> _DATASET RECORDS_:

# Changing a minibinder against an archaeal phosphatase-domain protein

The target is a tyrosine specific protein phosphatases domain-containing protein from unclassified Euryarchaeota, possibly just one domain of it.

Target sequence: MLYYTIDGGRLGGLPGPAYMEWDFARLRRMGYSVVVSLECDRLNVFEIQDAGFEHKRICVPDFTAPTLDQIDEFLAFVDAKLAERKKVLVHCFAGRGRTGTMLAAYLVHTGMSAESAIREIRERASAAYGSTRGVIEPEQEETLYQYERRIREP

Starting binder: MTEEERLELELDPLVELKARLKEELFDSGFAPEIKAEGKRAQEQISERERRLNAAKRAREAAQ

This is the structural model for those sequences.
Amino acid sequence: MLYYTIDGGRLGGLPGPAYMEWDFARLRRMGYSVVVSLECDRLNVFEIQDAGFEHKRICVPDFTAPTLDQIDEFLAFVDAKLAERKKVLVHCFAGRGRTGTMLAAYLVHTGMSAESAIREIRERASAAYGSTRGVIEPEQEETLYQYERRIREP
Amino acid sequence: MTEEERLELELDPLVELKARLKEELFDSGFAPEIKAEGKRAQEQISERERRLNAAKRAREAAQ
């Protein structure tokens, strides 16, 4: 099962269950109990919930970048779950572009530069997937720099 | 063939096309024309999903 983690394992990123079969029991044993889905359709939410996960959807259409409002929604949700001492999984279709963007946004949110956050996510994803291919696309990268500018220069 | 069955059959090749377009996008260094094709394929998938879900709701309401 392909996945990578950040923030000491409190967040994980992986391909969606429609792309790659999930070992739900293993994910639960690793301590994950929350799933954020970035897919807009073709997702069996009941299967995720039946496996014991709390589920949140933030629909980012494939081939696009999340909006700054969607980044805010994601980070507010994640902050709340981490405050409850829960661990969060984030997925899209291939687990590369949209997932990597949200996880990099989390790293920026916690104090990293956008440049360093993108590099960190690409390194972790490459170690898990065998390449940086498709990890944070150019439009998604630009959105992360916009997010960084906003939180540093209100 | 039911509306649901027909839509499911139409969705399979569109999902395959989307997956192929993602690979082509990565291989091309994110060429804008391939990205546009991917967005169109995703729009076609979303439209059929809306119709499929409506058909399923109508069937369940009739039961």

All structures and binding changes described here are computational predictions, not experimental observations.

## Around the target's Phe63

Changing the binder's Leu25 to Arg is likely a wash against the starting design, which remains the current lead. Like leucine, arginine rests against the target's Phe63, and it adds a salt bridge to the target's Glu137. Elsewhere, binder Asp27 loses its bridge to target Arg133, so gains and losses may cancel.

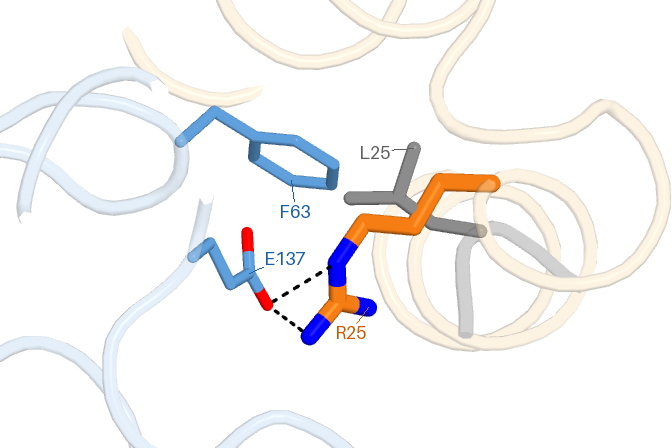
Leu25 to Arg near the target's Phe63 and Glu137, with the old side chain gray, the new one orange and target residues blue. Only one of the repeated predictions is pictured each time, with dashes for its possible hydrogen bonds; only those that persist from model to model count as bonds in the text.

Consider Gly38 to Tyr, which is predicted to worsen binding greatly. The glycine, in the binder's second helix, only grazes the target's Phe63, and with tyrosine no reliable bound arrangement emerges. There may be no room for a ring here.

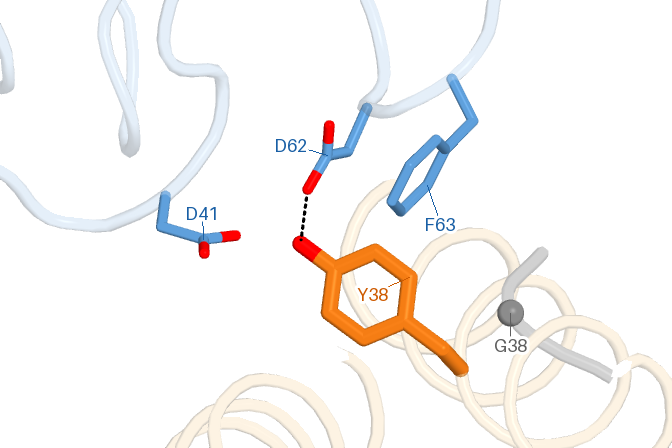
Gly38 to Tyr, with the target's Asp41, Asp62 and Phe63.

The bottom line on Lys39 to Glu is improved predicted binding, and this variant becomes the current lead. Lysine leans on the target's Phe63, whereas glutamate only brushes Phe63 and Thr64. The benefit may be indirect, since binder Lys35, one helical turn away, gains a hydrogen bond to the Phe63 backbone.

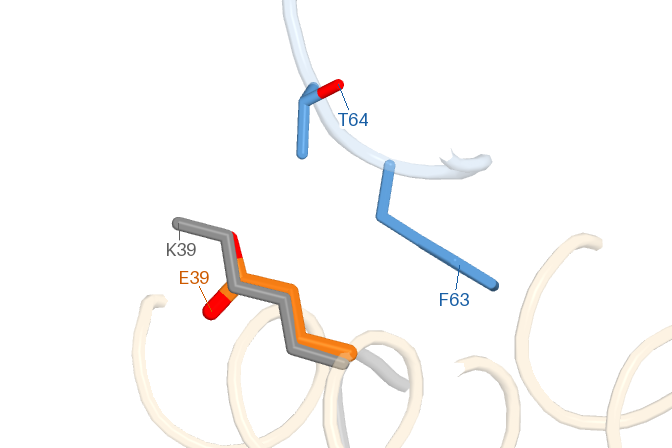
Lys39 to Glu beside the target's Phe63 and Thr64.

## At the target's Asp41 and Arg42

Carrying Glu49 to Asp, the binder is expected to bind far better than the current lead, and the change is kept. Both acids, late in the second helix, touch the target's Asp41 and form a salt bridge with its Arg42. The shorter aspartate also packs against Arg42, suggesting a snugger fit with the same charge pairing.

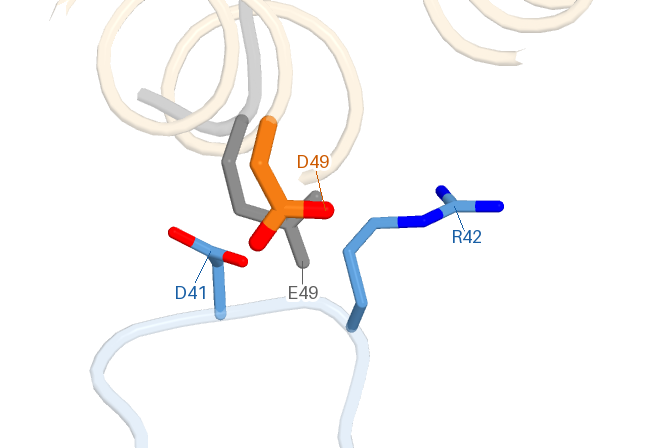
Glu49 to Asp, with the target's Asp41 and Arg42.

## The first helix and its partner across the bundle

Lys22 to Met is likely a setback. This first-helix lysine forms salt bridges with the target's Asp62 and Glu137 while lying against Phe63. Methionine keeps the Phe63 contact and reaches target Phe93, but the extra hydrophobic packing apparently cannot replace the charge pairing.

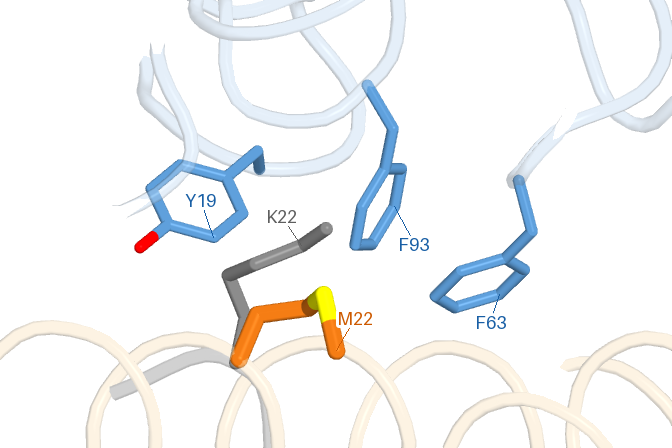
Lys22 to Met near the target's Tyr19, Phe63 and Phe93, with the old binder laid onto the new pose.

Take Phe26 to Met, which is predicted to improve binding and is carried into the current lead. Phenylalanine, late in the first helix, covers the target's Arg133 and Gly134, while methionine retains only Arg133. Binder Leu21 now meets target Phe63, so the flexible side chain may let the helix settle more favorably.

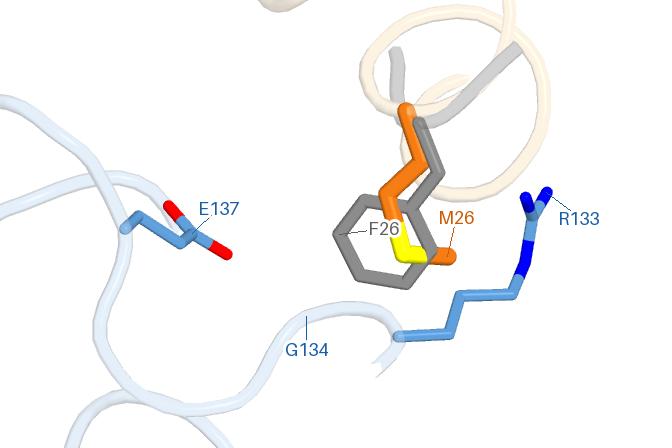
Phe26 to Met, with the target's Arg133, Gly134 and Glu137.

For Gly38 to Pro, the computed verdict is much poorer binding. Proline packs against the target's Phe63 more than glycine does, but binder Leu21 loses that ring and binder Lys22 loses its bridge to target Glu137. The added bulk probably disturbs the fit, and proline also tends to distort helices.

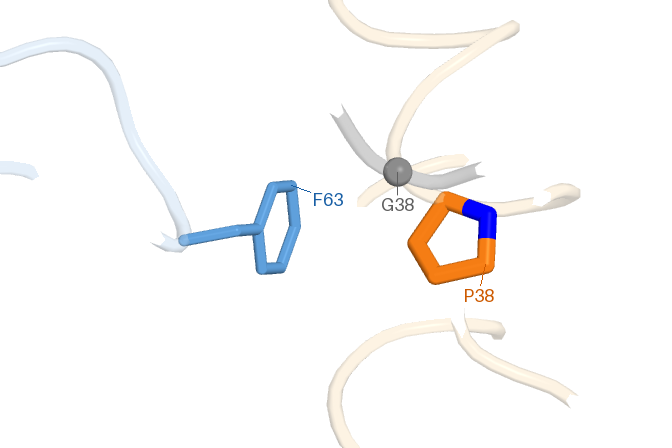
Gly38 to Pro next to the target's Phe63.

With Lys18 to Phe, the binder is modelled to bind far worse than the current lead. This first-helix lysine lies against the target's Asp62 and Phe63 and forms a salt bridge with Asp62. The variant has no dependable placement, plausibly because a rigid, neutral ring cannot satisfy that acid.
==
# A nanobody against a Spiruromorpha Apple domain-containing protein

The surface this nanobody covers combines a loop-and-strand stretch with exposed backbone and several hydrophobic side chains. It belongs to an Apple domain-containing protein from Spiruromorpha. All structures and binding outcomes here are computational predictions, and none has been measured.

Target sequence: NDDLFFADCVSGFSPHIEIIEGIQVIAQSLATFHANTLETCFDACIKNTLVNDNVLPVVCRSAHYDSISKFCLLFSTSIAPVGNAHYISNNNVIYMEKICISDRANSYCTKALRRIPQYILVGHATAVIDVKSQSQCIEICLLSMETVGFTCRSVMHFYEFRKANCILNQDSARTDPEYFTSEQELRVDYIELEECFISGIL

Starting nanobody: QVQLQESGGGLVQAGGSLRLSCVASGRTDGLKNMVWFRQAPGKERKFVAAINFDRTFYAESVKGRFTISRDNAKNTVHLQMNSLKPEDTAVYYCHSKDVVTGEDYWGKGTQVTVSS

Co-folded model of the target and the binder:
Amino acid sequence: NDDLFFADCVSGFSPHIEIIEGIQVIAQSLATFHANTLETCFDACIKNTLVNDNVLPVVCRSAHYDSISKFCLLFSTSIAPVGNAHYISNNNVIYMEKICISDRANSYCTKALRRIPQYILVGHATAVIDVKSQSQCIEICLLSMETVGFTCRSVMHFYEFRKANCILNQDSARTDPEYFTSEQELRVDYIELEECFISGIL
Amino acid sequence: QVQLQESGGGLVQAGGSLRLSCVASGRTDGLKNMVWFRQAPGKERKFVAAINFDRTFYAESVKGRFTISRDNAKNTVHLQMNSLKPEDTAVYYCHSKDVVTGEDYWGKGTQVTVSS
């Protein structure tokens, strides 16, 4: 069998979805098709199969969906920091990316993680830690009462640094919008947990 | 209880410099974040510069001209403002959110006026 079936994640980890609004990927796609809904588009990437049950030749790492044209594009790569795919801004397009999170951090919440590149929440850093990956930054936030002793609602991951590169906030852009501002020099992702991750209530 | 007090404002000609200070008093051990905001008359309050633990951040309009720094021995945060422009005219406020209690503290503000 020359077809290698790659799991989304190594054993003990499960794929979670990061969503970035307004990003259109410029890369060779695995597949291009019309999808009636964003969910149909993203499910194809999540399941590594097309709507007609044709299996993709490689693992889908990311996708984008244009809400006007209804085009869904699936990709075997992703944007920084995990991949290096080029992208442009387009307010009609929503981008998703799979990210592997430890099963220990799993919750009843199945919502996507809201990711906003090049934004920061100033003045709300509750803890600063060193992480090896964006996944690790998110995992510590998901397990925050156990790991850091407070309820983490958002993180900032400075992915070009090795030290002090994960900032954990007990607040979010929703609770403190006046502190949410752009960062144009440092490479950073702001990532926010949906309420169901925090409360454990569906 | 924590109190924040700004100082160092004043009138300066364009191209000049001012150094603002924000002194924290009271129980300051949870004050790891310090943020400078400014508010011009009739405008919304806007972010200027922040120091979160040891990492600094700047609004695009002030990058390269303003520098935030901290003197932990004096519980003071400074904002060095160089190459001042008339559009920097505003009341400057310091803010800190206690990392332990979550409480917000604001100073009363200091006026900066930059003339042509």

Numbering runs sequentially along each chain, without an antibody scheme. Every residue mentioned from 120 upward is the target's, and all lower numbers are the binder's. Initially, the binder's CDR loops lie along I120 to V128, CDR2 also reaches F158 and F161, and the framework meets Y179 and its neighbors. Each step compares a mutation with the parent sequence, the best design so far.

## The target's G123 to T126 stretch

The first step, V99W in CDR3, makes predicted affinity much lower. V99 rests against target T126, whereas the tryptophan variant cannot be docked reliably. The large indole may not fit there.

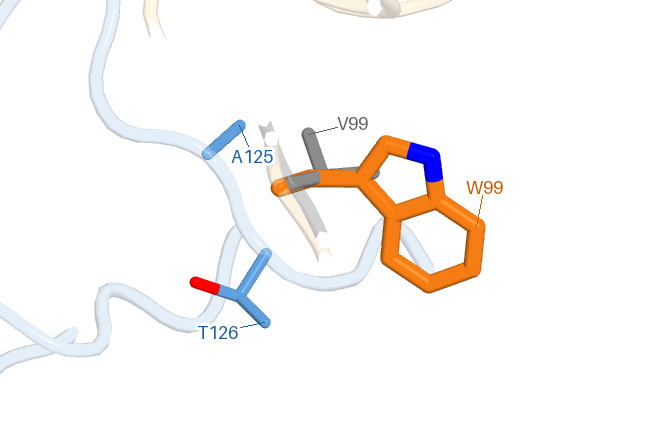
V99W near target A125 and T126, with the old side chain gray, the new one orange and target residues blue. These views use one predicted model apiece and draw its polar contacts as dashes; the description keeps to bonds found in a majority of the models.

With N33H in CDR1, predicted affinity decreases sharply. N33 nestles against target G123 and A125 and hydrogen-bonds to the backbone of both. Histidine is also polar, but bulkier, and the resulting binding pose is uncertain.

> _ACTIVITY_: Everything above from the line with "# Changing a" to the line with "This is the", both included, must be repeated exactly, and nothing outside that range.

> _WRITTEN REPLY_:
# Changing a minibinder against an archaeal phosphatase-domain protein

The target is a tyrosine specific protein phosphatases domain-containing protein from unclassified Euryarchaeota, possibly just one domain of it.

Target sequence: MLYYTIDGGRLGGLPGPAYMEWDFARLRRMGYSVVVSLECDRLNVFEIQDAGFEHKRICVPDFTAPTLDQIDEFLAFVDAKLAERKKVLVHCFAGRGRTGTMLAAYLVHTGMSAESAIREIRERASAAYGSTRGVIEPEQEETLYQYERRIREP

Starting binder: MTEEERLELELDPLVELKARLKEELFDSGFAPEIKAEGKRAQEQISERERRLNAAKRAREAAQ

This is the structural model for those sequences.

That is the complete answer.